• PROBLEM STATEMENT
Starting with the line that contains "The predicted pose" and stopping after the line that contains "structure tokens, strides", return each line below exactly as written, with no others.

• DATA FOR PROCESSING

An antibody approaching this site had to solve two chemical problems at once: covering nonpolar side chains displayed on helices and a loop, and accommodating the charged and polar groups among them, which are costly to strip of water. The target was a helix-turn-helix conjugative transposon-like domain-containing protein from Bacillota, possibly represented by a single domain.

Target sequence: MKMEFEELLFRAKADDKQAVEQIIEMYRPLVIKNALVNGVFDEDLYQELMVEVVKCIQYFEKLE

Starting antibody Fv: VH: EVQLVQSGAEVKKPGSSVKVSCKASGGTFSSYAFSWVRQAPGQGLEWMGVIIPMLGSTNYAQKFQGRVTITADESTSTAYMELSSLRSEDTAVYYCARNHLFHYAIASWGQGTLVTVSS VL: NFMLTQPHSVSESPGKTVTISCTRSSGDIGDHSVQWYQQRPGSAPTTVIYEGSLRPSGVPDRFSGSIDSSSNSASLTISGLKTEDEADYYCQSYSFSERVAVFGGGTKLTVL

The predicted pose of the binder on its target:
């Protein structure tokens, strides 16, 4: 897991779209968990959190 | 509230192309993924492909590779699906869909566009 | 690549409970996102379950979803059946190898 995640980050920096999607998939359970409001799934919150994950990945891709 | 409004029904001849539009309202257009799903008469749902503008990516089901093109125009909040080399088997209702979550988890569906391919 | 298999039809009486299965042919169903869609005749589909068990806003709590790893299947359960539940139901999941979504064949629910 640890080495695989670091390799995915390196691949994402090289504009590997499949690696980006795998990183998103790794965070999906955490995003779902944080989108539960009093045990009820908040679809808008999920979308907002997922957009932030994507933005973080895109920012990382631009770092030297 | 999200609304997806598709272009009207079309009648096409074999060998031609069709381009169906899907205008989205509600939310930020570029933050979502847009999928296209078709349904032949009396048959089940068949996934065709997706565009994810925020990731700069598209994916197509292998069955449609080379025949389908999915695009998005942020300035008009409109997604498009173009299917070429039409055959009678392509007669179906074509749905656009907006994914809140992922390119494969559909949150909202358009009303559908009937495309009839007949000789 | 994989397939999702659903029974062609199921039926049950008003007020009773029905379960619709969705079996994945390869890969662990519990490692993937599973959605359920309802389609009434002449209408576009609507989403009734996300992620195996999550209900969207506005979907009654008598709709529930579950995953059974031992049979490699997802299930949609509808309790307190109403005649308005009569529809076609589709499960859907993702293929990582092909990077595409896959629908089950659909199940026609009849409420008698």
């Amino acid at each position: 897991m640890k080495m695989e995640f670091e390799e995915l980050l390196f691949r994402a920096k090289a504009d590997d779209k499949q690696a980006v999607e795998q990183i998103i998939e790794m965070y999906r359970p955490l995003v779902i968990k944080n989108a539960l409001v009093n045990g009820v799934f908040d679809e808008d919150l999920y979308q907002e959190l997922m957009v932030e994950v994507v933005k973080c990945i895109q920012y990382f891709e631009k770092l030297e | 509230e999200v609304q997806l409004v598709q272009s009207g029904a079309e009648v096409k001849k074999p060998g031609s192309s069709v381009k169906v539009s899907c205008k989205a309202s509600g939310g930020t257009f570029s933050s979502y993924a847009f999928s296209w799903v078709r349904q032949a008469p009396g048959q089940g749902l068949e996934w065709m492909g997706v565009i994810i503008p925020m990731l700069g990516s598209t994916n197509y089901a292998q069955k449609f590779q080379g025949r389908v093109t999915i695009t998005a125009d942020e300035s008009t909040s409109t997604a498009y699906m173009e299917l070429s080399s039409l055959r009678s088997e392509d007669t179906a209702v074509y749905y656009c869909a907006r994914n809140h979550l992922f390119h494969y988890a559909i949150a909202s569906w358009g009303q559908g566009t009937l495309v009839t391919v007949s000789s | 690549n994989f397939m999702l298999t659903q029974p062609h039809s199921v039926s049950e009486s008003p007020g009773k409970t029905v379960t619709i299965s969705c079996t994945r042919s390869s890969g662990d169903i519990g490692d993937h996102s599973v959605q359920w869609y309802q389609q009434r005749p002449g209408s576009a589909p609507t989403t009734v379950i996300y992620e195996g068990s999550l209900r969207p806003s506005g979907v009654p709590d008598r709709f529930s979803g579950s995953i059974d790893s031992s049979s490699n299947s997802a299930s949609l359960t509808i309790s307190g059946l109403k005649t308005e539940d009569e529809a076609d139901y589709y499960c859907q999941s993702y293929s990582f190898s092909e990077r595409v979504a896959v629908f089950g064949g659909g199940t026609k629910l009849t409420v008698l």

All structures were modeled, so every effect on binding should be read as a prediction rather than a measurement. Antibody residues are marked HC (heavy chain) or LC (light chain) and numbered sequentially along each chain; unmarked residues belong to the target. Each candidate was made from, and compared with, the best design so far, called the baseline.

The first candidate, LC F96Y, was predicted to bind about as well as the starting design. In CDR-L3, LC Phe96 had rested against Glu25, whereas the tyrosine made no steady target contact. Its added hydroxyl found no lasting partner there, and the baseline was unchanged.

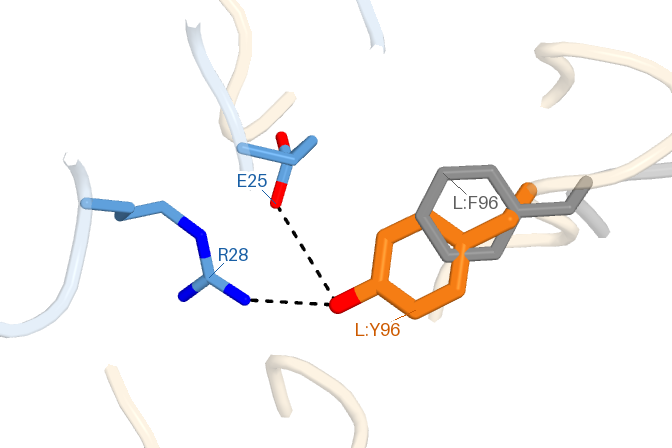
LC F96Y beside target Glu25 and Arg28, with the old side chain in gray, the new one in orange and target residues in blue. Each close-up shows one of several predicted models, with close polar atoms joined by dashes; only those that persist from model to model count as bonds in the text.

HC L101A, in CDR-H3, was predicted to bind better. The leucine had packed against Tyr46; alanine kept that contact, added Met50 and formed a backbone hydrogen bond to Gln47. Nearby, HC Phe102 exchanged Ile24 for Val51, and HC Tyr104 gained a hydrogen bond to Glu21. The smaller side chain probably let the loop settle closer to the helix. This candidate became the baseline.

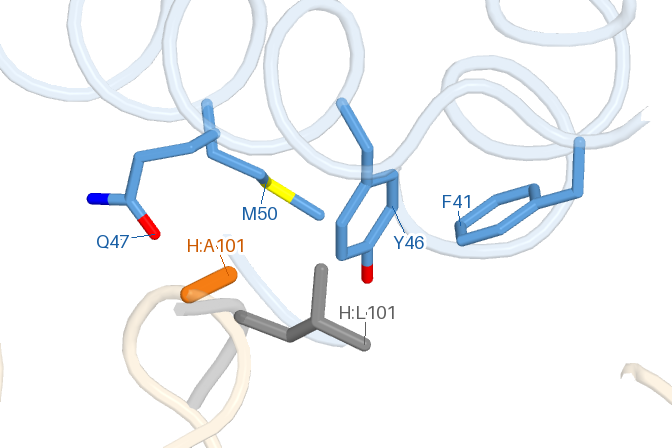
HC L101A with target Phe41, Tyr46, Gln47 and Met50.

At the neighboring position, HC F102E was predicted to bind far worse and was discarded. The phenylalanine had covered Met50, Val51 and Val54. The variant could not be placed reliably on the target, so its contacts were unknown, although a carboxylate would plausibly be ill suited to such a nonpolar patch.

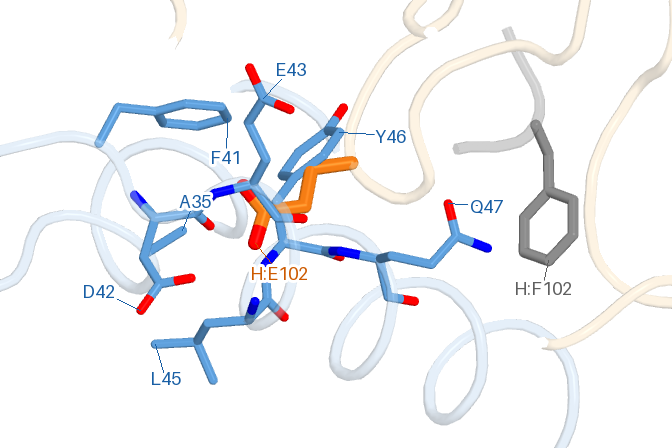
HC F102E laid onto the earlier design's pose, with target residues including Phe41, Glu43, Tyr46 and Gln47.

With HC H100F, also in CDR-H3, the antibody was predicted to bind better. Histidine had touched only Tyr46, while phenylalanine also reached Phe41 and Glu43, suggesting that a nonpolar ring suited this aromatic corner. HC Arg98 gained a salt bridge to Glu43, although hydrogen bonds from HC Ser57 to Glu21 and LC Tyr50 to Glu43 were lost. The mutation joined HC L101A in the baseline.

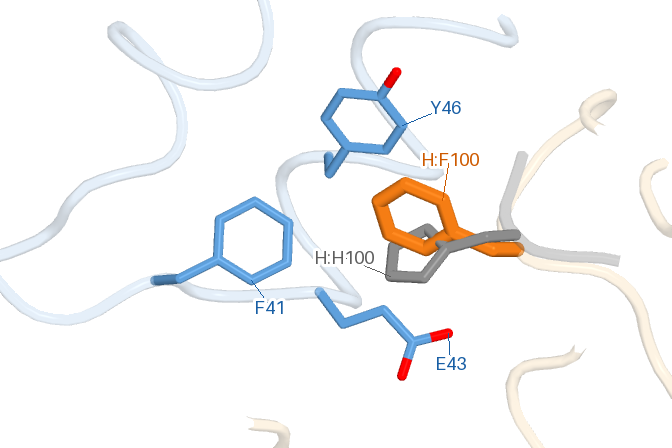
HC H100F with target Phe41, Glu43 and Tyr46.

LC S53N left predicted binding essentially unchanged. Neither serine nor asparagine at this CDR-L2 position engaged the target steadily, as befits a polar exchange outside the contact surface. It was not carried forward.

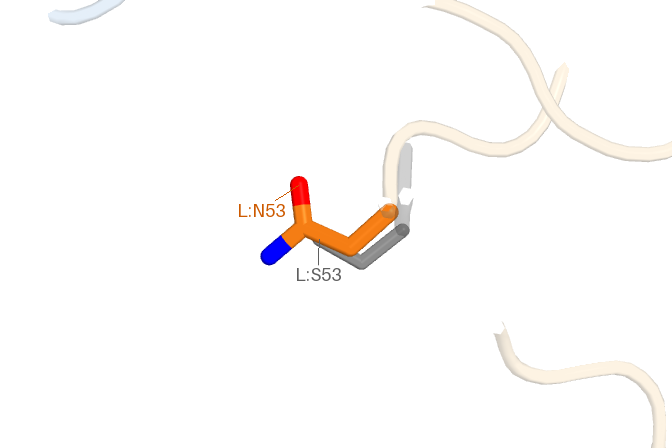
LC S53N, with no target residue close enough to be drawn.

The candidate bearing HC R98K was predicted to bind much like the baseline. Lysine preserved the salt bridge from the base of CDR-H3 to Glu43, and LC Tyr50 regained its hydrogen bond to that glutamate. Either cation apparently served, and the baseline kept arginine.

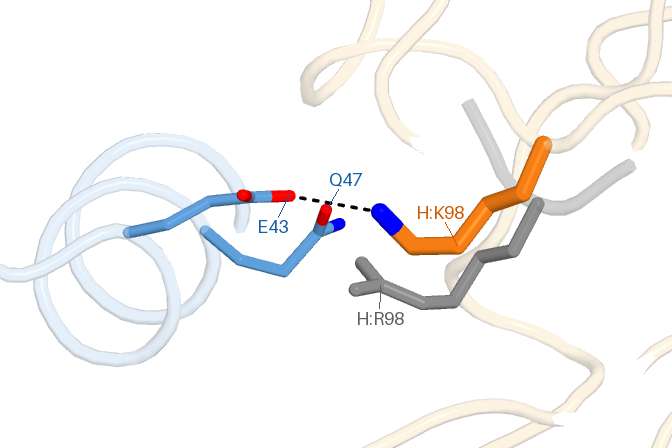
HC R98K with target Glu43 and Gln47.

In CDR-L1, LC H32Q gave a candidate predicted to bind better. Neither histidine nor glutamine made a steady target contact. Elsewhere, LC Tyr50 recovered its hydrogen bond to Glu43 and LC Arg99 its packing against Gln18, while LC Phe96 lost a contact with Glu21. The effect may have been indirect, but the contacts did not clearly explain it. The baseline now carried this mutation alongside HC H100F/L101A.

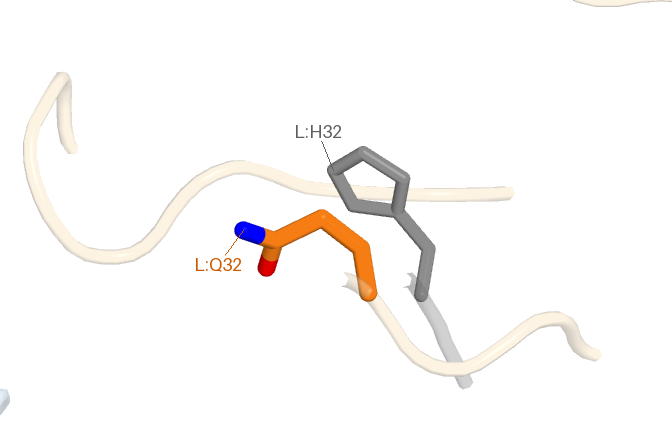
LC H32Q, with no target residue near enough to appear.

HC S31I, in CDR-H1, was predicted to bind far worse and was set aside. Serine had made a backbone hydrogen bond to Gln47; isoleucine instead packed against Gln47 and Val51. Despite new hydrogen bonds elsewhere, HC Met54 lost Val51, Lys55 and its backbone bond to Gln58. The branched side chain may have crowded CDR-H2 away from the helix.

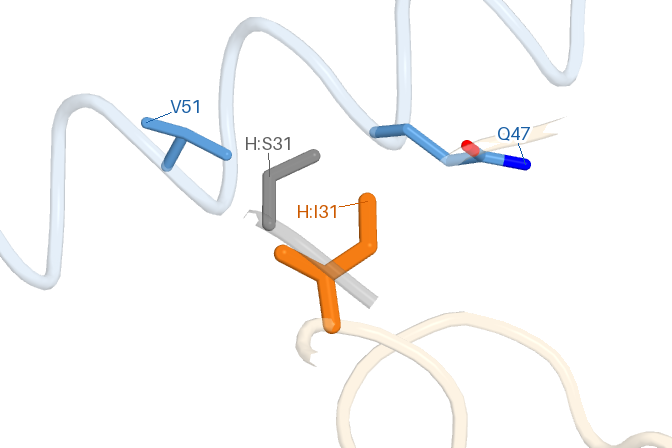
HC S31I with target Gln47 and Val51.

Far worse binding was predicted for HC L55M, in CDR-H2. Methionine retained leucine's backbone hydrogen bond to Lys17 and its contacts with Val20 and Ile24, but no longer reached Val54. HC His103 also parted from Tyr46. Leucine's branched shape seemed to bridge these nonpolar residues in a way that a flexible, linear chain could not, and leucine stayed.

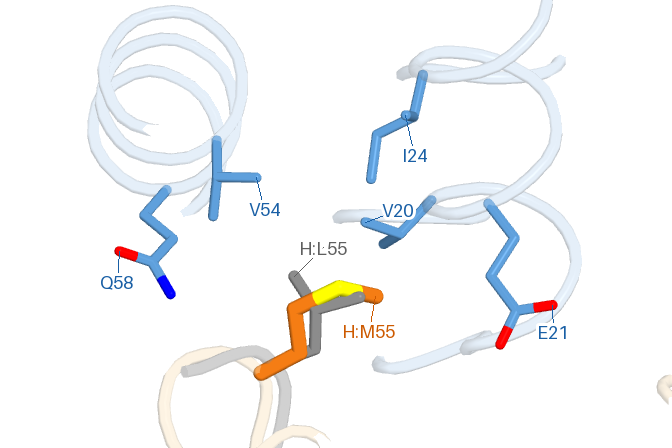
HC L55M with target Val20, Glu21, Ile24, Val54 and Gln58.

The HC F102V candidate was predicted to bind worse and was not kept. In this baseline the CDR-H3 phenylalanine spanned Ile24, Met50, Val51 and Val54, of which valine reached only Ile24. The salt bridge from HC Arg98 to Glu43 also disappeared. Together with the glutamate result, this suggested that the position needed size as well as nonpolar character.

• THE COMPLETED TASK
The predicted pose of the binder on its target:
């Protein structure tokens, strides 16, 4: 897991779209968990959190 | 509230192309993924492909590779699906869909566009 | 690549409970996102379950979803059946190898 995640980050920096999607998939359970409001799934919150994950990945891709 | 409004029904001849539009309202257009799903008469749902503008990516089901093109125009909040080399088997209702979550988890569906391919 | 298999039809009486299965042919169903869609005749589909068990806003709590790893299947359960539940139901999941979504064949629910 640890080495695989670091390799995915390196691949994402090289504009590997499949690696980006795998990183998103790794965070999906955490995003779902944080989108539960009093045990009820908040679809808008999920979308907002997922957009932030994507933005973080895109920012990382631009770092030297 | 999200609304997806598709272009009207079309009648096409074999060998031609069709381009169906899907205008989205509600939310930020570029933050979502847009999928296209078709349904032949009396048959089940068949996934065709997706565009994810925020990731700069598209994916197509292998069955449609080379025949389908999915695009998005942020300035008009409109997604498009173009299917070429039409055959009678392509007669179906074509749905656009907006994914809140992922390119494969559909949150909202358009009303559908009937495309009839007949000789 | 994989397939999702659903029974062609199921039926049950008003007020009773029905379960619709969705079996994945390869890969662990519990490692993937599973959605359920309802389609009434002449209408576009609507989403009734996300992620195996999550209900969207506005979907009654008598709709529930579950995953059974031992049979490699997802299930949609509808309790307190109403005649308005009569529809076609589709499960859907993702293929990582092909990077595409896959629908089950659909199940026609009849409420008698």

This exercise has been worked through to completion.